1. Sāti: a atenção Plena contínua (vigília) encontrada nos fatores de jhāna.
2. Paññā: o discernimento intuitivo que vem do desenvolvimento da mente em concentração.
3. Vimutti: libertação da impureza.

Essas são qualidades que todos os budistas devem desenvolver em si mesmos para alcançar o despertar, seguindo o exemplo do Buda, tornando-se Sāvaka Budas (Discípulos de Buda), uma oportunidade aberta – sem exceção e sem restrições de tempo ou lugar – a todos que seguem seus ensinamentos.

Os budistas que reverenciam o Buda em todo o sentido da palavra devem ter consigo dois tipos de símbolos, que servem como lembretes de sua tradição:

1. Buddha-nimitta: representantes do Buda, como imagens de Buda ou estupas onde são colocadas relíquias do Buda. Esse tipo de lembrete é como a bandeira de uma nação.

2. Buddha-guṇa: as qualidades que formam o símbolo interno do Buda, ou seja, a prática correta de seus ensinamentos. Quem se posiciona dessa maneira certamente será vitorioso tanto interior quanto exteriormente, a salvo de inimigos como a tentação e a mortalidade.

A bandeira de nossa nação e o povo de nossa nação são duas coisas diferentes. Assim como nossa bandeira só terá valor se o povo de nossa nação for bom e preservar a plenitude das qualidades da nação, também nós, budistas, devemos respeitar tanto nossa bandeira – imagens do Buda – quanto as qualidades do Buda se quisermos nos tornar bons budistas. Caso contrário, sofreremos por não termos cumprido nossas responsabilidades.
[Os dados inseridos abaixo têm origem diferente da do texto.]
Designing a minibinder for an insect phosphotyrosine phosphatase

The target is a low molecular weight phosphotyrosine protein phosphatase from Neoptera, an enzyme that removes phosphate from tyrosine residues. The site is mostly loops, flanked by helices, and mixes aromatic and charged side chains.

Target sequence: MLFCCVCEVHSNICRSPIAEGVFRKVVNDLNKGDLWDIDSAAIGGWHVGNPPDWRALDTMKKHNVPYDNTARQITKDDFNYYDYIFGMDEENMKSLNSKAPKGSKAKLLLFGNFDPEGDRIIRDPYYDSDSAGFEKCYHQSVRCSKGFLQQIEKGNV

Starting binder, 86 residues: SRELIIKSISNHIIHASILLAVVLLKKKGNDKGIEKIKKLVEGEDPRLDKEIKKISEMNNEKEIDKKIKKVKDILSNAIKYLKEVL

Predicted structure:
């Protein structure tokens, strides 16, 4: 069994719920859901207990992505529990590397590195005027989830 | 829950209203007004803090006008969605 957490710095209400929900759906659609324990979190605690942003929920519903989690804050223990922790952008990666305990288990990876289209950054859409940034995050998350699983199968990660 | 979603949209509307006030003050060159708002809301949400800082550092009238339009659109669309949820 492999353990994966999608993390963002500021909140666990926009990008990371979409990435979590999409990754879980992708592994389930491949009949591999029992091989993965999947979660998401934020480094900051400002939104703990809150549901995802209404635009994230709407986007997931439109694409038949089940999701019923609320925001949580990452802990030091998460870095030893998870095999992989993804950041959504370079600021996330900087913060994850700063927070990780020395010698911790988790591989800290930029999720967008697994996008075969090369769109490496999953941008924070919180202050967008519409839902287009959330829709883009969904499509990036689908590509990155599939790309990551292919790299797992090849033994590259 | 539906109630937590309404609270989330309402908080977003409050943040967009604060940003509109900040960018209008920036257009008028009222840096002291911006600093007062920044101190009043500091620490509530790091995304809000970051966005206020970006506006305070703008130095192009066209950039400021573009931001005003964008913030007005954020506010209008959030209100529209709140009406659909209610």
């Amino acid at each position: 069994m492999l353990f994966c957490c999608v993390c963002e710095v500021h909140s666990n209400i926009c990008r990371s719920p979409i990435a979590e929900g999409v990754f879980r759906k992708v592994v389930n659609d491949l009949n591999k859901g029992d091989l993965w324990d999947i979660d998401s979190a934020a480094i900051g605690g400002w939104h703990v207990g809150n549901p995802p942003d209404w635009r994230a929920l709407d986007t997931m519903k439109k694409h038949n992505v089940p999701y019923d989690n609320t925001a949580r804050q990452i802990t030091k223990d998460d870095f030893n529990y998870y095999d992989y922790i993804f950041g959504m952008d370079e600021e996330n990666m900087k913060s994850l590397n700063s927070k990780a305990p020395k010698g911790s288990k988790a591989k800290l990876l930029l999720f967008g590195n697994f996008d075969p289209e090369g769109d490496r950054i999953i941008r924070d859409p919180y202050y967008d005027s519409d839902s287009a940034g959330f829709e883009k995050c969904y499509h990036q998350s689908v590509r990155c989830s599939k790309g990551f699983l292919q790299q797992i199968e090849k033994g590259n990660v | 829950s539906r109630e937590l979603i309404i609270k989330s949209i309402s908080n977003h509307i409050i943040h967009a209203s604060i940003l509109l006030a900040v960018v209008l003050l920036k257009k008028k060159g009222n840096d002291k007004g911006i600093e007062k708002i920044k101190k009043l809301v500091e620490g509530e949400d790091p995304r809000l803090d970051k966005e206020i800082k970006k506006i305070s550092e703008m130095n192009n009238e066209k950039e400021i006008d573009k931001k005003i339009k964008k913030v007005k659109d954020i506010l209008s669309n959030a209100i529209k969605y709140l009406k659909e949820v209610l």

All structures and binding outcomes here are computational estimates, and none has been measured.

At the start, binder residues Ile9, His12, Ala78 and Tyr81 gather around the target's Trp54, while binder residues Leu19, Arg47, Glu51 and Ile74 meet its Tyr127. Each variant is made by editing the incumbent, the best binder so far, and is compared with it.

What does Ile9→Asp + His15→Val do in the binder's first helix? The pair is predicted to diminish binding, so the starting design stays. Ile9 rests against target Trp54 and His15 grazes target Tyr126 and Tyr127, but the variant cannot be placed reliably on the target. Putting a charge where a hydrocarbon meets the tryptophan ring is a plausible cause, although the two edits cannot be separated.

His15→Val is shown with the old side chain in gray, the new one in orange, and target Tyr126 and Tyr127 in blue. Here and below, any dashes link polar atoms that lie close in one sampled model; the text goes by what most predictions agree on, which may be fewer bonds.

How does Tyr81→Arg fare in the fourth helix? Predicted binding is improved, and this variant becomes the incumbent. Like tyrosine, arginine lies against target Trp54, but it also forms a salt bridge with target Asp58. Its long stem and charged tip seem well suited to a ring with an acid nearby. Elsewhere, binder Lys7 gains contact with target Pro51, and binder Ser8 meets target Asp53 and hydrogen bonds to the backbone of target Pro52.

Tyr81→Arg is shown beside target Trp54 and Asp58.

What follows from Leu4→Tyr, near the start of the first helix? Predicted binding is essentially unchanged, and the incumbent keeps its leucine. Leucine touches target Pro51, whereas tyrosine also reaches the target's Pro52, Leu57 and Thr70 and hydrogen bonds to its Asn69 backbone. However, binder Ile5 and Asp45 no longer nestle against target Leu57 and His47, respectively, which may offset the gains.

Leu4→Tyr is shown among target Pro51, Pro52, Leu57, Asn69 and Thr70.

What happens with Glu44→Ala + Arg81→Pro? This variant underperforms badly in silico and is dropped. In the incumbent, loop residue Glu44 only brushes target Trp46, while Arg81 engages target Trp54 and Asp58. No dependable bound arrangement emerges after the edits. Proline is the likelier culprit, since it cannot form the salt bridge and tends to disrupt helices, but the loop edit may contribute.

Para dar um exemplo, nós, tailandeses, para sermos tailandeses em seu sentido pleno, precisamos possuir uma série de qualificações: a capacidade de falar e ler tailandês, familiaridade com os costumes e tradições tailandesas, a capacidade de nos beneficiarmos (attattha-cariyā) e de disseminar esses benefícios para ajudar a cuidar das necessidades de nossos pais, cônjuges e filhos (ñātattha-cariyā). E não só isso: se tivermos a capacidade e a energia – física, mental, financeira ou a energia de nossas virtudes – devemos expandir esses benefícios para ajudar outros grupos em geral, nossos companheiros na felicidade e no sofrimento, em toda a nação (lokattha-cariyā).
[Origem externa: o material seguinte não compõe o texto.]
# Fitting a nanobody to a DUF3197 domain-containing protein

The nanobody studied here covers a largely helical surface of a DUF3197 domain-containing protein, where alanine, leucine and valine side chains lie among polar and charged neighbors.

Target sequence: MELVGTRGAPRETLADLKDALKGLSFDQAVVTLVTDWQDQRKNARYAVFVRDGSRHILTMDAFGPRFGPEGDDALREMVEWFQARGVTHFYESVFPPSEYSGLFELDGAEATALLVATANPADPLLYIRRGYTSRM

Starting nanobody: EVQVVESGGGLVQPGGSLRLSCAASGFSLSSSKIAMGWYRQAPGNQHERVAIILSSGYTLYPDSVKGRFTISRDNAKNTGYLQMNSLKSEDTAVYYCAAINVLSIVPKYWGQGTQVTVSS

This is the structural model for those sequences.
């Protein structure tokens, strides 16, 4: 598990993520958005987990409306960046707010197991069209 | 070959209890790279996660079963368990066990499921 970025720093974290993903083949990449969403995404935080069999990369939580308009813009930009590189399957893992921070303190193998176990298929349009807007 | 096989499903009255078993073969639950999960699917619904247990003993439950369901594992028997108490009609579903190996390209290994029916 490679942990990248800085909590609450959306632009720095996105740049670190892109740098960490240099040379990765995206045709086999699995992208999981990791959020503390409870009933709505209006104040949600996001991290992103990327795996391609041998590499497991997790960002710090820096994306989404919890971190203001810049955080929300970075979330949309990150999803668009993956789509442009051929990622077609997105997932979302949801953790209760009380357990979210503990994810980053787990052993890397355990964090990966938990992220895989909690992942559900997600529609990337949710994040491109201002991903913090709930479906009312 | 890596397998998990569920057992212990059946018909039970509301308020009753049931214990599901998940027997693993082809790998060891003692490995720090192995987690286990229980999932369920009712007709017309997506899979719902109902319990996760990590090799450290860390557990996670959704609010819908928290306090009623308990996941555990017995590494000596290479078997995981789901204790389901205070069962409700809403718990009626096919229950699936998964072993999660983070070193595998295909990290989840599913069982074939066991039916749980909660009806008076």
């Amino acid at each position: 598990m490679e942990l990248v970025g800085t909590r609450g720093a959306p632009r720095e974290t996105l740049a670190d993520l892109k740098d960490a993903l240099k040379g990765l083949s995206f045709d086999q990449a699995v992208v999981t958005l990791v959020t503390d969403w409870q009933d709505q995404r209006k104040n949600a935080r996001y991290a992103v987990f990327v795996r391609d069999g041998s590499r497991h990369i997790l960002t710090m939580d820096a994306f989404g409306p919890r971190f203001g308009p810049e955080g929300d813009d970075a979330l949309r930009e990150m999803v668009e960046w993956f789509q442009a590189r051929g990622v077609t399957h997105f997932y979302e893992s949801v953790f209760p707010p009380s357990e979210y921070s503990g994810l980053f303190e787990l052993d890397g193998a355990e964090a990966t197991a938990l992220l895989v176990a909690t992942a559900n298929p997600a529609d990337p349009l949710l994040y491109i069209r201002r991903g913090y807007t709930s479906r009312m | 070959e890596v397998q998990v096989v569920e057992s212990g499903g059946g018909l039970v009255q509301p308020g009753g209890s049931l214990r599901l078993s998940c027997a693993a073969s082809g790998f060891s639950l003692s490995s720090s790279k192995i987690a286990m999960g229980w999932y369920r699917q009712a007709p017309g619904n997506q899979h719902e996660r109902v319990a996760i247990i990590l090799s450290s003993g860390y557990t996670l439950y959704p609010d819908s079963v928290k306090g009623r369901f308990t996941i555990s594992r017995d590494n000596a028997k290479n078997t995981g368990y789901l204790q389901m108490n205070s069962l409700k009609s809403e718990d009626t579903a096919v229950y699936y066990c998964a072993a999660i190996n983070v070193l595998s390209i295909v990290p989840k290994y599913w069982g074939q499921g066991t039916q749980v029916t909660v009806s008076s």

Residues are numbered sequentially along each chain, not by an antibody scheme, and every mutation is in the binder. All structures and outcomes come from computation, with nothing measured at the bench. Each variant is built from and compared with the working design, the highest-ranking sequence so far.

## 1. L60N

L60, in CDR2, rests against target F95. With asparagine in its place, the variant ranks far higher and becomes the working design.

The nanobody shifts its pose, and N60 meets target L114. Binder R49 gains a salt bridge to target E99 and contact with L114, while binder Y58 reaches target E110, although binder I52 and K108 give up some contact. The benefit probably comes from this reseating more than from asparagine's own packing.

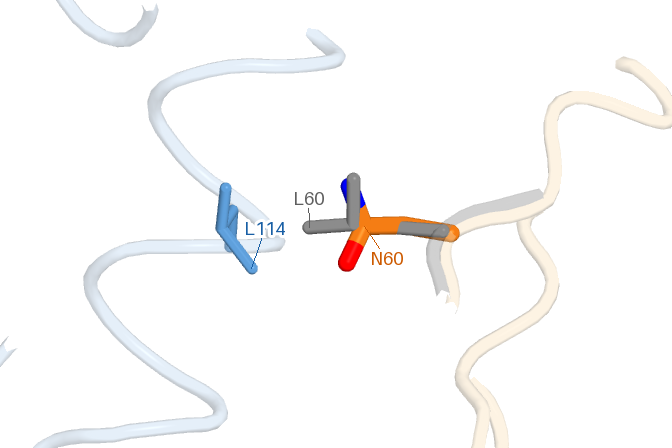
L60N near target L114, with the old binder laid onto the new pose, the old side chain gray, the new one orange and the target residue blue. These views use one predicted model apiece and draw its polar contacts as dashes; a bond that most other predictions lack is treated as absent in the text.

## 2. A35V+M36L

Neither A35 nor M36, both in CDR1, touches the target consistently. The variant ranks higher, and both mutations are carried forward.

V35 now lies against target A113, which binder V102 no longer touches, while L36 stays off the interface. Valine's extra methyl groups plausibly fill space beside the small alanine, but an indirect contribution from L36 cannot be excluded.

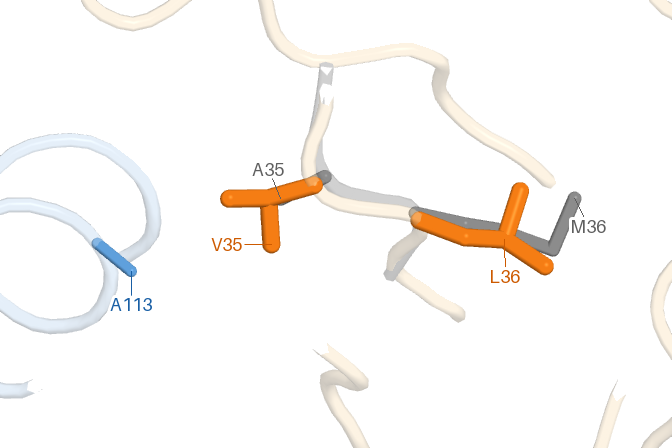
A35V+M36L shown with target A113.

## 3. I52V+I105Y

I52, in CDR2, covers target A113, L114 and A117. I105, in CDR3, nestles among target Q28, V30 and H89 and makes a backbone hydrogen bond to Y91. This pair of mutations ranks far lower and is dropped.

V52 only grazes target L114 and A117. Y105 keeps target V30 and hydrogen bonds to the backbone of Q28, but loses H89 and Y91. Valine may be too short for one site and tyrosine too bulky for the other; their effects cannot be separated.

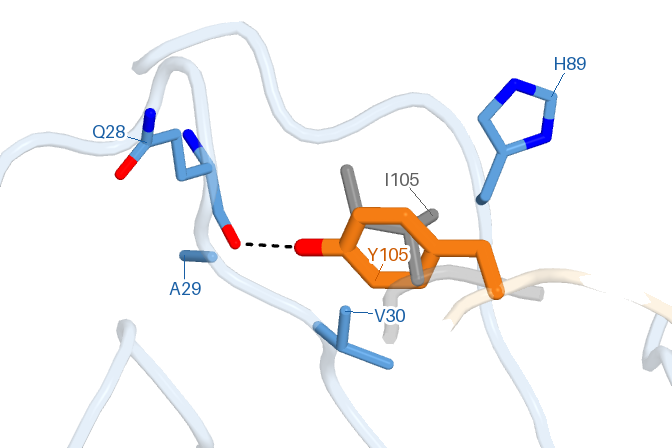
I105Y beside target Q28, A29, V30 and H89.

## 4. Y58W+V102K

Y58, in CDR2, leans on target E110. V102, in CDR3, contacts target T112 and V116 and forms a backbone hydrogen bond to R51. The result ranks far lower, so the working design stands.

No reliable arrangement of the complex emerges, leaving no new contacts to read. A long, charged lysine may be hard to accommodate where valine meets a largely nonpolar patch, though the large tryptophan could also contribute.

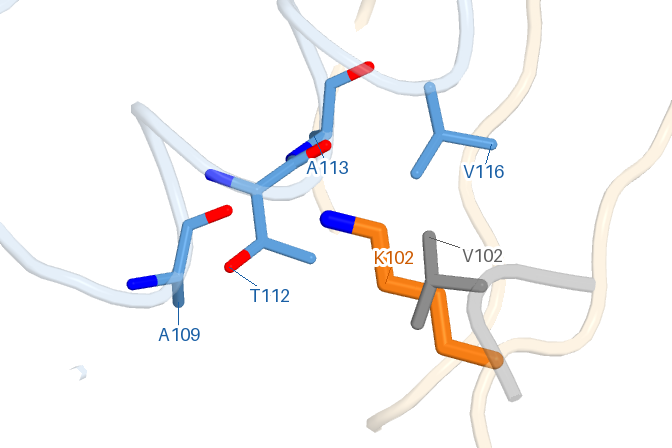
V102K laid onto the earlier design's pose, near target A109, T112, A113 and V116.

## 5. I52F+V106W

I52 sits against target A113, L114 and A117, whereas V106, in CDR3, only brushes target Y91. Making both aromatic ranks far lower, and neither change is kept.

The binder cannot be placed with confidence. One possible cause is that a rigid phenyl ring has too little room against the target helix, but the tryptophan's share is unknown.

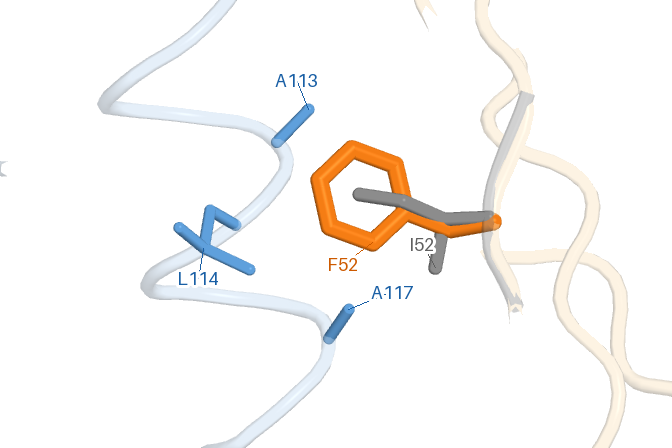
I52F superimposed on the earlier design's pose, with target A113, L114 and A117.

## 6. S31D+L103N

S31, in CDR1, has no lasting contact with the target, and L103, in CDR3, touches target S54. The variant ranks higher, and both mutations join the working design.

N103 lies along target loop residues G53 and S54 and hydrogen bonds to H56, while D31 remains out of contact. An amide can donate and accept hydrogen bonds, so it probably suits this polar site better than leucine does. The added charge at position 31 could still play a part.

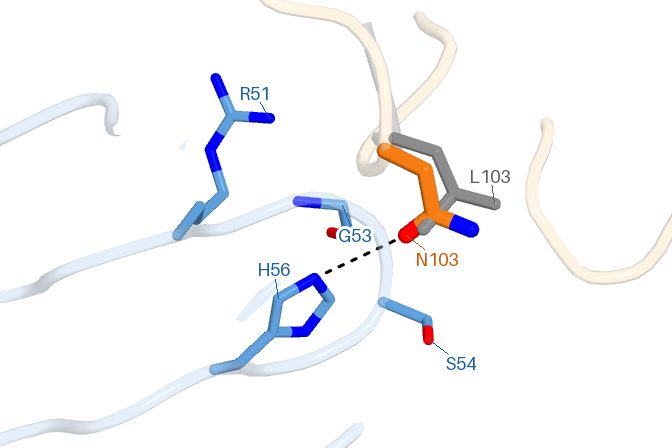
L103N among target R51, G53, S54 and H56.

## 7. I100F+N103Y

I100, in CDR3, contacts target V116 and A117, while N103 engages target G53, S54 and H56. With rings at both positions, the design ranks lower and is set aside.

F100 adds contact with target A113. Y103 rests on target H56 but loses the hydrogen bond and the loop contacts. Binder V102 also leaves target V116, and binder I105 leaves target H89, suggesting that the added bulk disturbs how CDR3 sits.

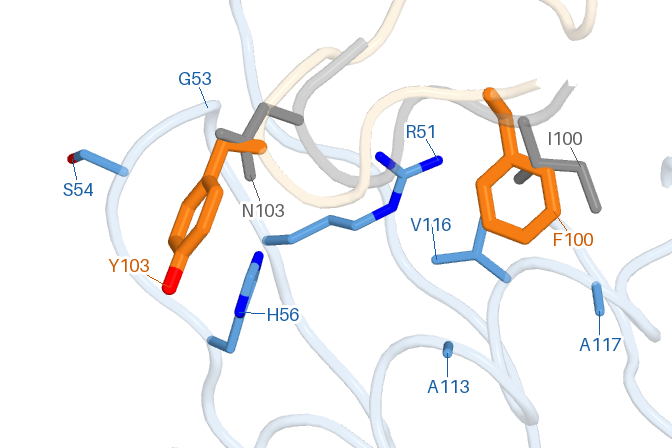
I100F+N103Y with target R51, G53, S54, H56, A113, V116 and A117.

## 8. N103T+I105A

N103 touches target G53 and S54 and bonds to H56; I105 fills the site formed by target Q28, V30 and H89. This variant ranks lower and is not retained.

Isto é o que significa ser tailandês em todo o sentido da palavra. Da mesma forma, nós, que reverenciamos as imagens do Buda e suas boas qualidades, devemos tê-las conosco em todos os momentos, se quisermos receber todos os benefícios que advêm do respeito aos ensinamentos do Buda e manter a paz e o bem-estar dos budistas em geral.